▸ ABOUT THIS TASK:
Output, word for word, the line that contains "G54 and R57" and all lines after it in the records below, omitting pictures.

===== RECORDS TO PROCESS

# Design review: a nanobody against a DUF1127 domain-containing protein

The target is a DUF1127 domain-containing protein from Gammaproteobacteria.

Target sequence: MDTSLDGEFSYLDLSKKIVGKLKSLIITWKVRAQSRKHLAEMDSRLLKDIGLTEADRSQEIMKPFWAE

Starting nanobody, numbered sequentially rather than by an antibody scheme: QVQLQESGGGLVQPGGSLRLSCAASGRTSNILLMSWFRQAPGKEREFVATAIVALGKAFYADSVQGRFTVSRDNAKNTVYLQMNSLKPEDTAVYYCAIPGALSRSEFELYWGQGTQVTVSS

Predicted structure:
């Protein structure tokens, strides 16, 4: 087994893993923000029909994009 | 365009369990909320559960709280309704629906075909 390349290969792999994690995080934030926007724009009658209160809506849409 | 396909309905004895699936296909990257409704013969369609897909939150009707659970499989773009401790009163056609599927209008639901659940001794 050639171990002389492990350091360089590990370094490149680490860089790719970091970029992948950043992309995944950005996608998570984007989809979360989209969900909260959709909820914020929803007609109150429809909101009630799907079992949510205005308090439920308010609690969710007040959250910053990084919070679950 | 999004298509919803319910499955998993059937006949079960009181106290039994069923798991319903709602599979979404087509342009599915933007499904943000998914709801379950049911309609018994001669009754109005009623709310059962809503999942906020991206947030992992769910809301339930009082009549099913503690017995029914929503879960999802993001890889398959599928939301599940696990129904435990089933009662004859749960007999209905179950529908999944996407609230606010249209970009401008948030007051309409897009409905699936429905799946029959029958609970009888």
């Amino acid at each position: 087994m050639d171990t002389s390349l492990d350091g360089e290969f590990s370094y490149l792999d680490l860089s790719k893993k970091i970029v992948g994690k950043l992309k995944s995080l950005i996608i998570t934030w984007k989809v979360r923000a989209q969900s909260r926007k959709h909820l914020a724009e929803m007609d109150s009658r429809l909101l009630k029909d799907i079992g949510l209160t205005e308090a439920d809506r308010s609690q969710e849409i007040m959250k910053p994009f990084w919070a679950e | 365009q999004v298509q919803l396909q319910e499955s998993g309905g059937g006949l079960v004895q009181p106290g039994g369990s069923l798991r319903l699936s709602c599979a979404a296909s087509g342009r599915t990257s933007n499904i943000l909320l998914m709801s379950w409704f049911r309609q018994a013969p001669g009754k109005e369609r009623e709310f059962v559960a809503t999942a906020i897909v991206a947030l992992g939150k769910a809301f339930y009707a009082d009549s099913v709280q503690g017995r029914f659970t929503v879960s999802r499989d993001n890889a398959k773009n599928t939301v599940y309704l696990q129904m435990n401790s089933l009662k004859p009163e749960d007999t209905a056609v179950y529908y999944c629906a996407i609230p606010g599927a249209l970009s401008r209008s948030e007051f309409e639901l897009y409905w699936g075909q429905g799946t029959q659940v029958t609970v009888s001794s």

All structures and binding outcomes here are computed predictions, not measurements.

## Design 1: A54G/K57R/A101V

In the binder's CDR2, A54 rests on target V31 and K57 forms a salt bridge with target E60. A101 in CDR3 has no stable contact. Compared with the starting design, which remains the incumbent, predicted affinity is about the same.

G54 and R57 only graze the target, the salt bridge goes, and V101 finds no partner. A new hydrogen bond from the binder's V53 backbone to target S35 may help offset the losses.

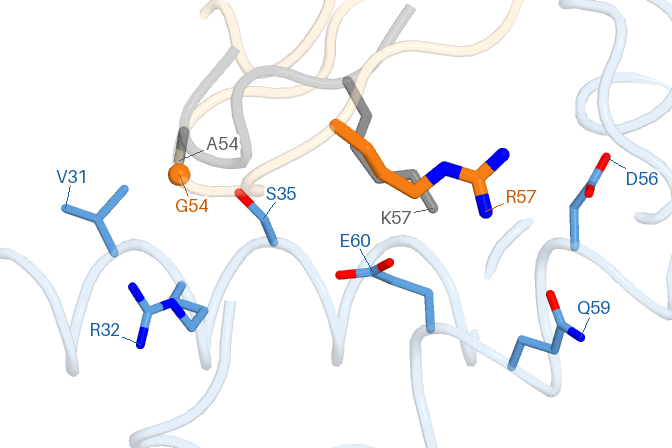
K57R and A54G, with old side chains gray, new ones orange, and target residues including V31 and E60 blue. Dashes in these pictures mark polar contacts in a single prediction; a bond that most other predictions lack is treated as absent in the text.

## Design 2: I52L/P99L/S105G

==========

▸ RESULT OF THIS EXERCISE:
G54 and R57 only graze the target, the salt bridge goes, and V101 finds no partner. A new hydrogen bond from the binder's V53 backbone to target S35 may help offset the losses.

K57R and A54G, with old side chains gray, new ones orange, and target residues including V31 and E60 blue. Dashes in these pictures mark polar contacts in a single prediction; a bond that most other predictions lack is treated as absent in the text.

## Design 2: I52L/P99L/S105G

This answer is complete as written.